====== Records provided ======
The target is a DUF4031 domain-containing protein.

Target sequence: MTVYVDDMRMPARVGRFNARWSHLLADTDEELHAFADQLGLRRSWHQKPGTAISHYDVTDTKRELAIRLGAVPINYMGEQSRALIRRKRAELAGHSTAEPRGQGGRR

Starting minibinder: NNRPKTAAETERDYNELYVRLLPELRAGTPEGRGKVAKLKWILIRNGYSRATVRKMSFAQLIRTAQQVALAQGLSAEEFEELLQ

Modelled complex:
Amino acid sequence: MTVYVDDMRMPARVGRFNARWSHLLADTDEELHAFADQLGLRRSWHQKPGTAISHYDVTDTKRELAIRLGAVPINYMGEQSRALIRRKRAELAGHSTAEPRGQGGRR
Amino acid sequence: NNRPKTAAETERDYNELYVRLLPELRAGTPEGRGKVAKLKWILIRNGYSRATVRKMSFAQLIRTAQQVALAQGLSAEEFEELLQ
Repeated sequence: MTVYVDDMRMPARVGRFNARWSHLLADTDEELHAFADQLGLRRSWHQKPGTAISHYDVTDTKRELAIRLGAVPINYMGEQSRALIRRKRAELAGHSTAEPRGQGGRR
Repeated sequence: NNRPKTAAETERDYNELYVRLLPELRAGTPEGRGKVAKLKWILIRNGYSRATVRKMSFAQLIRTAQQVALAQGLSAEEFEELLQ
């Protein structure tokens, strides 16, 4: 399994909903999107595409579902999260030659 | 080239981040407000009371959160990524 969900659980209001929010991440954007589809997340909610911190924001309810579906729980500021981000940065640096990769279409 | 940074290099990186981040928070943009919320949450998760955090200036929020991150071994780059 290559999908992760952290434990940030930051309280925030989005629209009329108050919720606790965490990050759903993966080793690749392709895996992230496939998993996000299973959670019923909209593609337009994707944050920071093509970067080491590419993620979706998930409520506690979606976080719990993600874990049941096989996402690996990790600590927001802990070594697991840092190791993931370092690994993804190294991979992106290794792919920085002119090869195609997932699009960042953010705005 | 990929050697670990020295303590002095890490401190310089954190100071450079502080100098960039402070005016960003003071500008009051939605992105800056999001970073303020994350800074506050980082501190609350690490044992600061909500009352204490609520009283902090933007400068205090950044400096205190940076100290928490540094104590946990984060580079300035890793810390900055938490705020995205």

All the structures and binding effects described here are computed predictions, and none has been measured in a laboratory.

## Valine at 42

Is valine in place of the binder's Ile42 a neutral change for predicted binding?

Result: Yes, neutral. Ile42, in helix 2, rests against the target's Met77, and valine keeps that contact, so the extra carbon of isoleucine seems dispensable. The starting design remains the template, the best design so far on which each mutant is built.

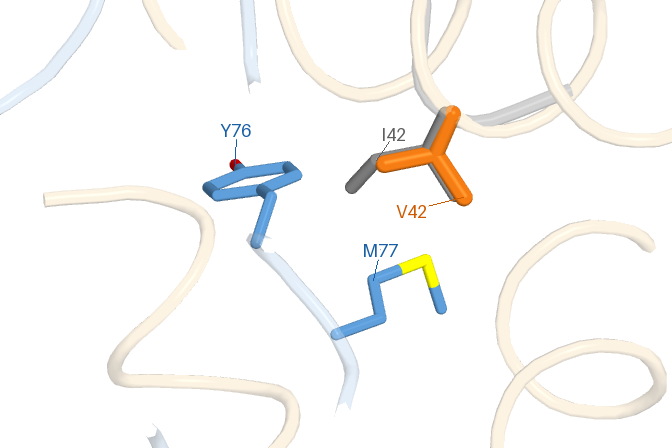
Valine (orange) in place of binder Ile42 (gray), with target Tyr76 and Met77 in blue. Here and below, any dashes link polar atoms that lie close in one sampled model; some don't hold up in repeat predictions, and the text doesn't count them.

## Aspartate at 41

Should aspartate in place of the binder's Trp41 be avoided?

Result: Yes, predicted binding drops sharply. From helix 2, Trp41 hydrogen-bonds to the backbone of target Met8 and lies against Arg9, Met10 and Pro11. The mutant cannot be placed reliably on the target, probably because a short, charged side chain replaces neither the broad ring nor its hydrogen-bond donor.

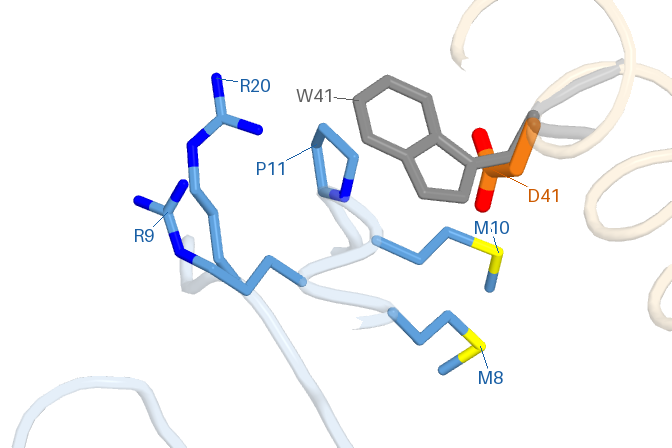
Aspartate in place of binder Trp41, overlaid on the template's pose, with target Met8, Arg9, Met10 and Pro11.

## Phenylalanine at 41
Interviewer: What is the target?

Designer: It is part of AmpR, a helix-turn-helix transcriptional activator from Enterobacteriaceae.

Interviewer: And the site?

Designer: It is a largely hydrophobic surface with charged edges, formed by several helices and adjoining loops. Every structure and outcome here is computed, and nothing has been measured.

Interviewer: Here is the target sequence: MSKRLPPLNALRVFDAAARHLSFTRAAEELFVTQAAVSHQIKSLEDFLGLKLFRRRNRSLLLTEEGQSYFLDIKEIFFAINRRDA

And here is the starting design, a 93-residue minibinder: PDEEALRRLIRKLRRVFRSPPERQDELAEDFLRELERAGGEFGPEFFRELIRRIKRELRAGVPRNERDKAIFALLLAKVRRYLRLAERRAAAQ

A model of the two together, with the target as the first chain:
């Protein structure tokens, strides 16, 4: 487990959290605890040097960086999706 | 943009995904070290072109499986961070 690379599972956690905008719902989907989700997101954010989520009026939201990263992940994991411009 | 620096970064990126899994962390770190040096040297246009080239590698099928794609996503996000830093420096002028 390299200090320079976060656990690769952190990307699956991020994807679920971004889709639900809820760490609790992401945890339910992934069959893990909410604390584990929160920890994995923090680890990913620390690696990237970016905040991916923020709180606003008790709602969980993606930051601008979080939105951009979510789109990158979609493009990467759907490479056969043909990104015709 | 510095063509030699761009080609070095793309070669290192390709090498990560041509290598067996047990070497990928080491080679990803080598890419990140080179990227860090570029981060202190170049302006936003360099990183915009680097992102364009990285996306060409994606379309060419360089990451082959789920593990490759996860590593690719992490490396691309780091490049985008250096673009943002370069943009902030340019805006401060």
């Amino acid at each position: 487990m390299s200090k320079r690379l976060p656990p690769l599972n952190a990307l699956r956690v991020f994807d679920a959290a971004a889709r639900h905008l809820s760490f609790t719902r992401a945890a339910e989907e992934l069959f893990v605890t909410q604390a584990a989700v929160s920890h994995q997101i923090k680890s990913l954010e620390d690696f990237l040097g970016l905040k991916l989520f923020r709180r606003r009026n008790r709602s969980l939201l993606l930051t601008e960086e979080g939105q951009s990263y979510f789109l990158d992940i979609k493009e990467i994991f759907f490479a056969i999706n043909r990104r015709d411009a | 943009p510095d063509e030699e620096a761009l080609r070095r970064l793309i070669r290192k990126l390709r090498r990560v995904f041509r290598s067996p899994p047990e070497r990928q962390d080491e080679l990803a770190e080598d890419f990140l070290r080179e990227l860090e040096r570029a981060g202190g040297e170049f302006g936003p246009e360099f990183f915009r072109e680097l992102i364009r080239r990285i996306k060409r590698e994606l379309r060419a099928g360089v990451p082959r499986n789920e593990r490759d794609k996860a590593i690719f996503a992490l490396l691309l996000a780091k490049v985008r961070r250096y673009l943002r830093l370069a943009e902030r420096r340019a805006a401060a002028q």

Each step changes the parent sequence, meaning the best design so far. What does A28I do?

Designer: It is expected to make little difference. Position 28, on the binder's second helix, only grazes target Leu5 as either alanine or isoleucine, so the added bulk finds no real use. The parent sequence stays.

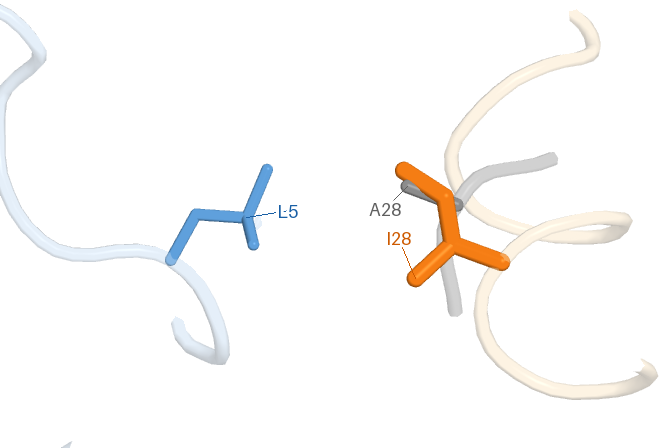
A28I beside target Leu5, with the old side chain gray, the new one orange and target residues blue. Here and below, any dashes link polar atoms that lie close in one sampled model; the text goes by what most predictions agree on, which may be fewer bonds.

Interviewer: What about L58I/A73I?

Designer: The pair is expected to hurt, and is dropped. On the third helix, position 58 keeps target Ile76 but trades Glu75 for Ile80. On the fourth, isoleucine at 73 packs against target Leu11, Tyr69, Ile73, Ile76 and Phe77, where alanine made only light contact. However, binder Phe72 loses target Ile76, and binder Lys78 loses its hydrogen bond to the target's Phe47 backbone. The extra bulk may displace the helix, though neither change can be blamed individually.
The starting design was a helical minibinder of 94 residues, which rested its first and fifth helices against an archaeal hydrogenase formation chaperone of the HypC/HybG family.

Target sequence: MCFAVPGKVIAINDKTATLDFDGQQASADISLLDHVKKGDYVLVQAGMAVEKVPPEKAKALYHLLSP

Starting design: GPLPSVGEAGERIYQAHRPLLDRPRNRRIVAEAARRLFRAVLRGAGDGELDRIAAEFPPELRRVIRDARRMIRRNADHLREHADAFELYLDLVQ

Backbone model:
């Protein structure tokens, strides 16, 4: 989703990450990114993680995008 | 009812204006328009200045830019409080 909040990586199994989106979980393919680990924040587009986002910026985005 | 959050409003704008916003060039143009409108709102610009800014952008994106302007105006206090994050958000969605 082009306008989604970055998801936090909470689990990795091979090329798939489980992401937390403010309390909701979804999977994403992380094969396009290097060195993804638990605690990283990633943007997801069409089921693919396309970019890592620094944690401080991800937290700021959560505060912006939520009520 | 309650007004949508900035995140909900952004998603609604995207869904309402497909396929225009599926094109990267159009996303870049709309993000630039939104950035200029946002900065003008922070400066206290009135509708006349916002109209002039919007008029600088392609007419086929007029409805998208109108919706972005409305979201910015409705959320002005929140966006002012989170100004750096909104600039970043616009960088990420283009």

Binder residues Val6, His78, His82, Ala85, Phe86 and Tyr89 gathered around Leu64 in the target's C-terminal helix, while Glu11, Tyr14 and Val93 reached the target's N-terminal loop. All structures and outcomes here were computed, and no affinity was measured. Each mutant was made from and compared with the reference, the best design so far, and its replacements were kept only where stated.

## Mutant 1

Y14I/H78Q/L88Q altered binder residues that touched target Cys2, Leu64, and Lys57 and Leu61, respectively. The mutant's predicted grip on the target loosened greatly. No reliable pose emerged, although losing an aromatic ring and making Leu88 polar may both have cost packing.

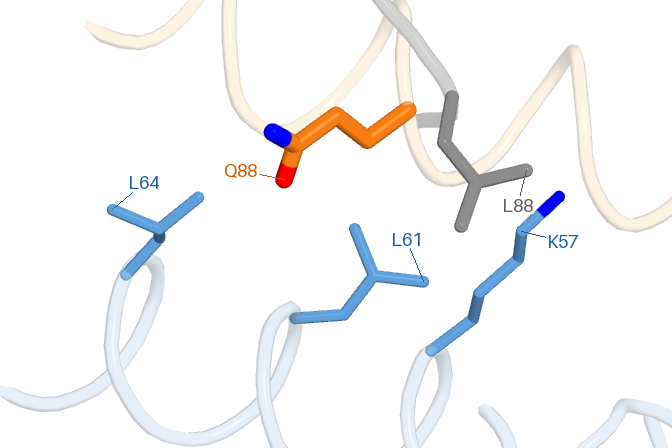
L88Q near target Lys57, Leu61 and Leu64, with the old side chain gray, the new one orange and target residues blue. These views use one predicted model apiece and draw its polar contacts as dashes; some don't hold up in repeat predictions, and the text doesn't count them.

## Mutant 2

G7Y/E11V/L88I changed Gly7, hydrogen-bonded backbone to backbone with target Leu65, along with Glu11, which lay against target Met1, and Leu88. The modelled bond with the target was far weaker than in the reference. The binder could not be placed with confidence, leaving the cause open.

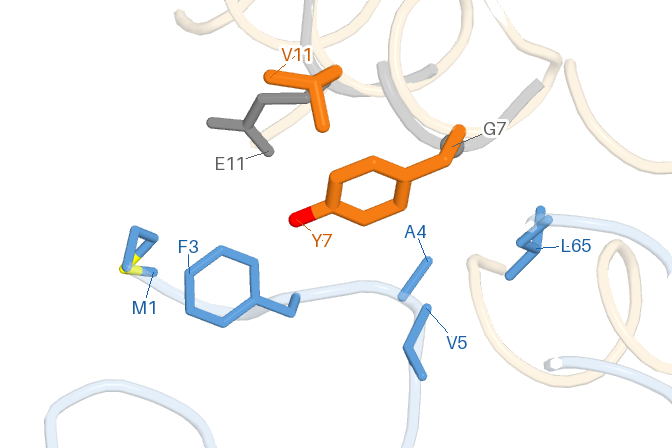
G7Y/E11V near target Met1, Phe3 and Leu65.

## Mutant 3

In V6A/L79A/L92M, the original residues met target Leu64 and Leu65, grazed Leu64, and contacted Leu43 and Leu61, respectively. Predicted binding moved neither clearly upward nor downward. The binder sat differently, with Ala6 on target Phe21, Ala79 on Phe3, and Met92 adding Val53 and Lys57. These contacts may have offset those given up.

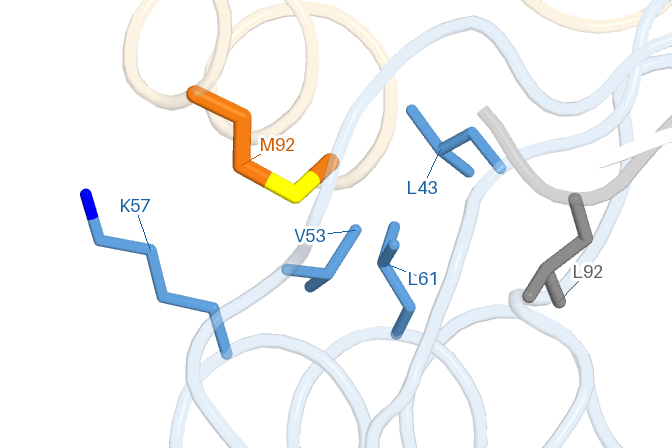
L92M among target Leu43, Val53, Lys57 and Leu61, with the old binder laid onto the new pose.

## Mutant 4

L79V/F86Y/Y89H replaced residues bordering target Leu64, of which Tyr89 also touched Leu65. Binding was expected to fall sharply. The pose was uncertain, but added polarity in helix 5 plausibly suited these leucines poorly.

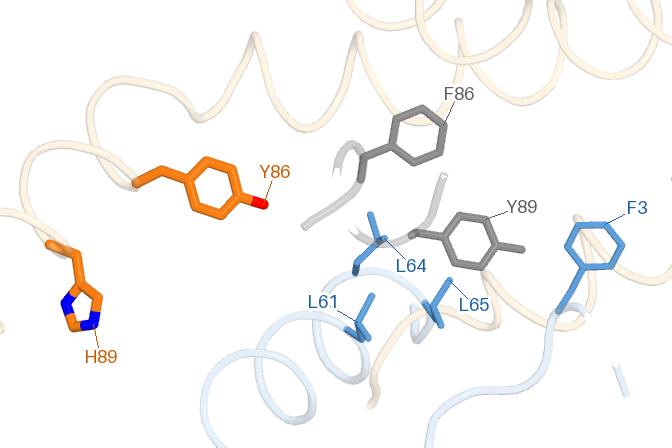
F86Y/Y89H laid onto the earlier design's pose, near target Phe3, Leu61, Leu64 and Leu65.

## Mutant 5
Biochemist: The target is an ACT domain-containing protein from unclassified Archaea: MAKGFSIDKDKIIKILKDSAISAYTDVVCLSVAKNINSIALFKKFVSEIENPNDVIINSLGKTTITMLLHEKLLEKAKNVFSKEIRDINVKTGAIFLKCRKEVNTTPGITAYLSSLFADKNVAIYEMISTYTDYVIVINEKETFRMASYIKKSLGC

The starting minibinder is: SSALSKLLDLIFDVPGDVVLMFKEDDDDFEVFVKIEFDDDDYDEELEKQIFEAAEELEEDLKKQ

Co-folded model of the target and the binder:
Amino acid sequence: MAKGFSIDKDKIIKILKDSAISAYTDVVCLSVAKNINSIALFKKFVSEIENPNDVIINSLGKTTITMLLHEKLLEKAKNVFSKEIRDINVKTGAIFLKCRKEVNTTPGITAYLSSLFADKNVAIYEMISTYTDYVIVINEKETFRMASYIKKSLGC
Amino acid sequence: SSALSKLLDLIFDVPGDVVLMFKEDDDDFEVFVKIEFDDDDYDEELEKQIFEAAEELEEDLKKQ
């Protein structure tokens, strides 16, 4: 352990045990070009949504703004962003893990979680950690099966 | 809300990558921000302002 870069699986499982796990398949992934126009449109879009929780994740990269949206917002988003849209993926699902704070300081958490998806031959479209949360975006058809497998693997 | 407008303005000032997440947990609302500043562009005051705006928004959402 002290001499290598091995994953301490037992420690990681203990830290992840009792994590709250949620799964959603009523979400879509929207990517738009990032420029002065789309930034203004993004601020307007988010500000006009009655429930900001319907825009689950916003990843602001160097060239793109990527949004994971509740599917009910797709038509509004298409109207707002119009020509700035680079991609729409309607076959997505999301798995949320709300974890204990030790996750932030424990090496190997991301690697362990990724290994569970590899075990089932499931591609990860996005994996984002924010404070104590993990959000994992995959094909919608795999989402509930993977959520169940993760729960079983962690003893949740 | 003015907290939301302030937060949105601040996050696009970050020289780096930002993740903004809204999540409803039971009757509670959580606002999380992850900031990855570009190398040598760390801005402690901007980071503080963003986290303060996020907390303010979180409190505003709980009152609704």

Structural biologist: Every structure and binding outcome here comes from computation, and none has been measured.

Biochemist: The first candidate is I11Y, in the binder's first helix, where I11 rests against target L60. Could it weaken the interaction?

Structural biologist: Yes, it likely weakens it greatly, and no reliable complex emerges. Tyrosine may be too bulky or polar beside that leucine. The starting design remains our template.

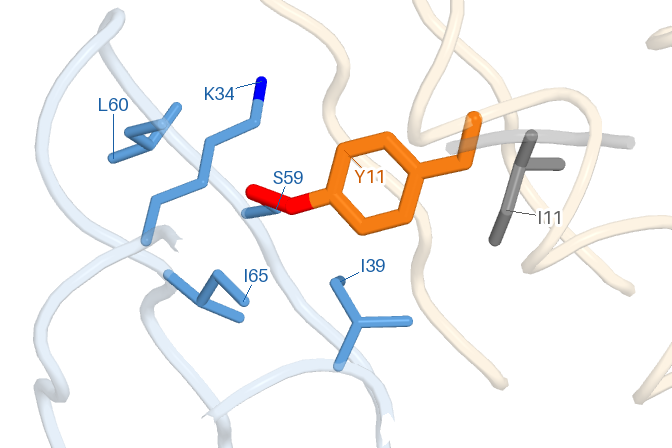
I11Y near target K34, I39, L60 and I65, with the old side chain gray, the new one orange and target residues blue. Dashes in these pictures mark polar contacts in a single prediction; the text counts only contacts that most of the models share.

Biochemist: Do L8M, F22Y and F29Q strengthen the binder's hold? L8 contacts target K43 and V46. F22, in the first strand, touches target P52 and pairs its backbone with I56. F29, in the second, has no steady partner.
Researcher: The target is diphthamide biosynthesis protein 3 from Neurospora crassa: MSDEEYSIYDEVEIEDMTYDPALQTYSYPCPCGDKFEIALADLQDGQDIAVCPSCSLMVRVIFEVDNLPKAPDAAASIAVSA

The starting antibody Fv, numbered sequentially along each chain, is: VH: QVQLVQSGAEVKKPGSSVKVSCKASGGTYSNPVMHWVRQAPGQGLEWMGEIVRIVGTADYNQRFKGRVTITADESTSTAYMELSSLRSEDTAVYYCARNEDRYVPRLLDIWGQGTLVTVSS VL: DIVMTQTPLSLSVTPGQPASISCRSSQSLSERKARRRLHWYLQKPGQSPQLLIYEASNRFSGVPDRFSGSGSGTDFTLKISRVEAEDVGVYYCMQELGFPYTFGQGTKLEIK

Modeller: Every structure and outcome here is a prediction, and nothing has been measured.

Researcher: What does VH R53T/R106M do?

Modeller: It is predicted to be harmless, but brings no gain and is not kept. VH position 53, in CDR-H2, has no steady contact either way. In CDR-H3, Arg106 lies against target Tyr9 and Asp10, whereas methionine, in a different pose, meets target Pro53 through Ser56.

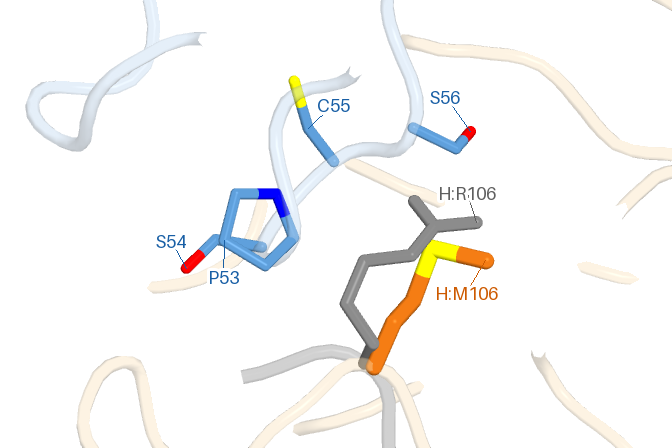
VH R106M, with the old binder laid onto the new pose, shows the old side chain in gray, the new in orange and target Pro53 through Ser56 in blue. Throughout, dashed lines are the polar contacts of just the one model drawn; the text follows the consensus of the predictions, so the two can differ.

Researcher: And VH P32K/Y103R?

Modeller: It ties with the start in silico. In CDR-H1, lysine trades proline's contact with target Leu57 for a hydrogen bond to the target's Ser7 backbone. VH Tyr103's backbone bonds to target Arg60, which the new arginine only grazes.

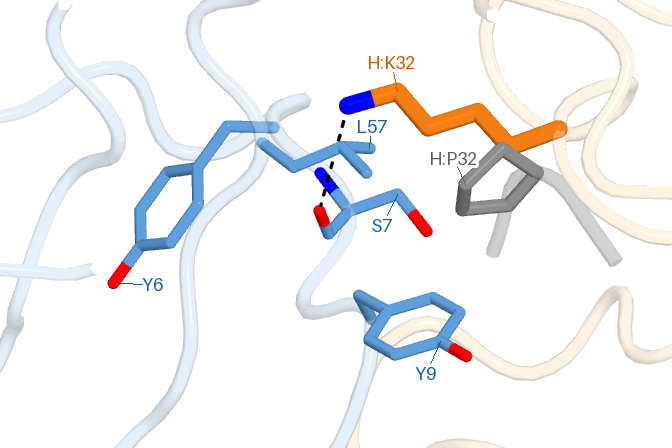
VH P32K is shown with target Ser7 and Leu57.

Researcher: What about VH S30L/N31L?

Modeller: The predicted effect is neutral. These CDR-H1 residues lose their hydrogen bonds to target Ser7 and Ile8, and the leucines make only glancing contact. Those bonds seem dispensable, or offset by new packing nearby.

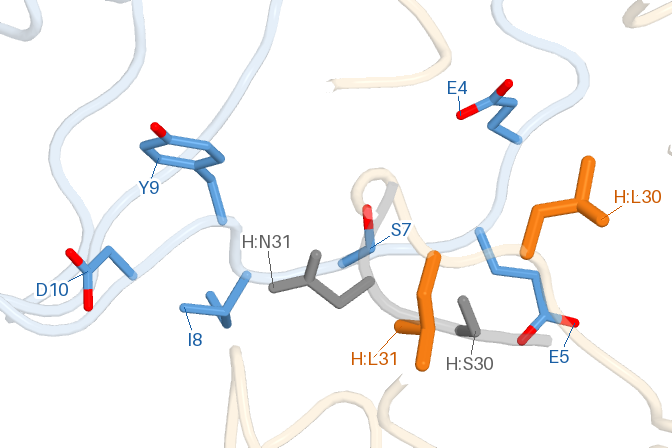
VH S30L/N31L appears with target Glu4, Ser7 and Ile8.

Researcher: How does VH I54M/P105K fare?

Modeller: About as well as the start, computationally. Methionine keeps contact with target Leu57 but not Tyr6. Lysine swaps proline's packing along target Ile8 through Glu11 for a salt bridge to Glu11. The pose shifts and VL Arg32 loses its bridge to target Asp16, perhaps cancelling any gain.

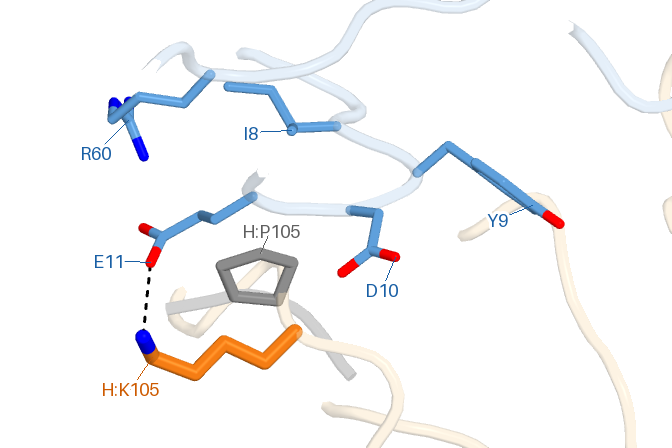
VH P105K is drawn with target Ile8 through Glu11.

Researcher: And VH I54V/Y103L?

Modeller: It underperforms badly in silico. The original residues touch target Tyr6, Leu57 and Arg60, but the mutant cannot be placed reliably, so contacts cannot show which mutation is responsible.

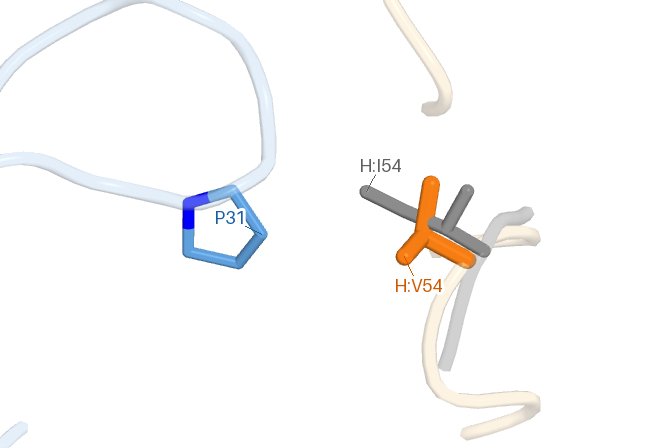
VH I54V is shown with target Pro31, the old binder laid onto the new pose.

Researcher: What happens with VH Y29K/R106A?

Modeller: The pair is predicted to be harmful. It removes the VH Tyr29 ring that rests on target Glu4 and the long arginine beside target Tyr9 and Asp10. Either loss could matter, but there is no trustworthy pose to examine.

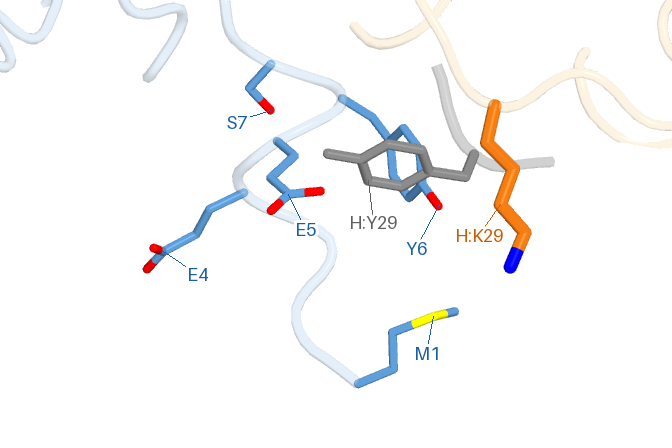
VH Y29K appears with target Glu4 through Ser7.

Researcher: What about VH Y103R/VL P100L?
======
**Task**
Using the entries above, return exactly the lines from the line with "## Phenylalanine at 41" to the line with "Interviewer: And the site?", counting both of those lines.

**Answer space**
## Phenylalanine at 41
Interviewer: What is the target?

Designer: It is part of AmpR, a helix-turn-helix transcriptional activator from Enterobacteriaceae.

Interviewer: And the site?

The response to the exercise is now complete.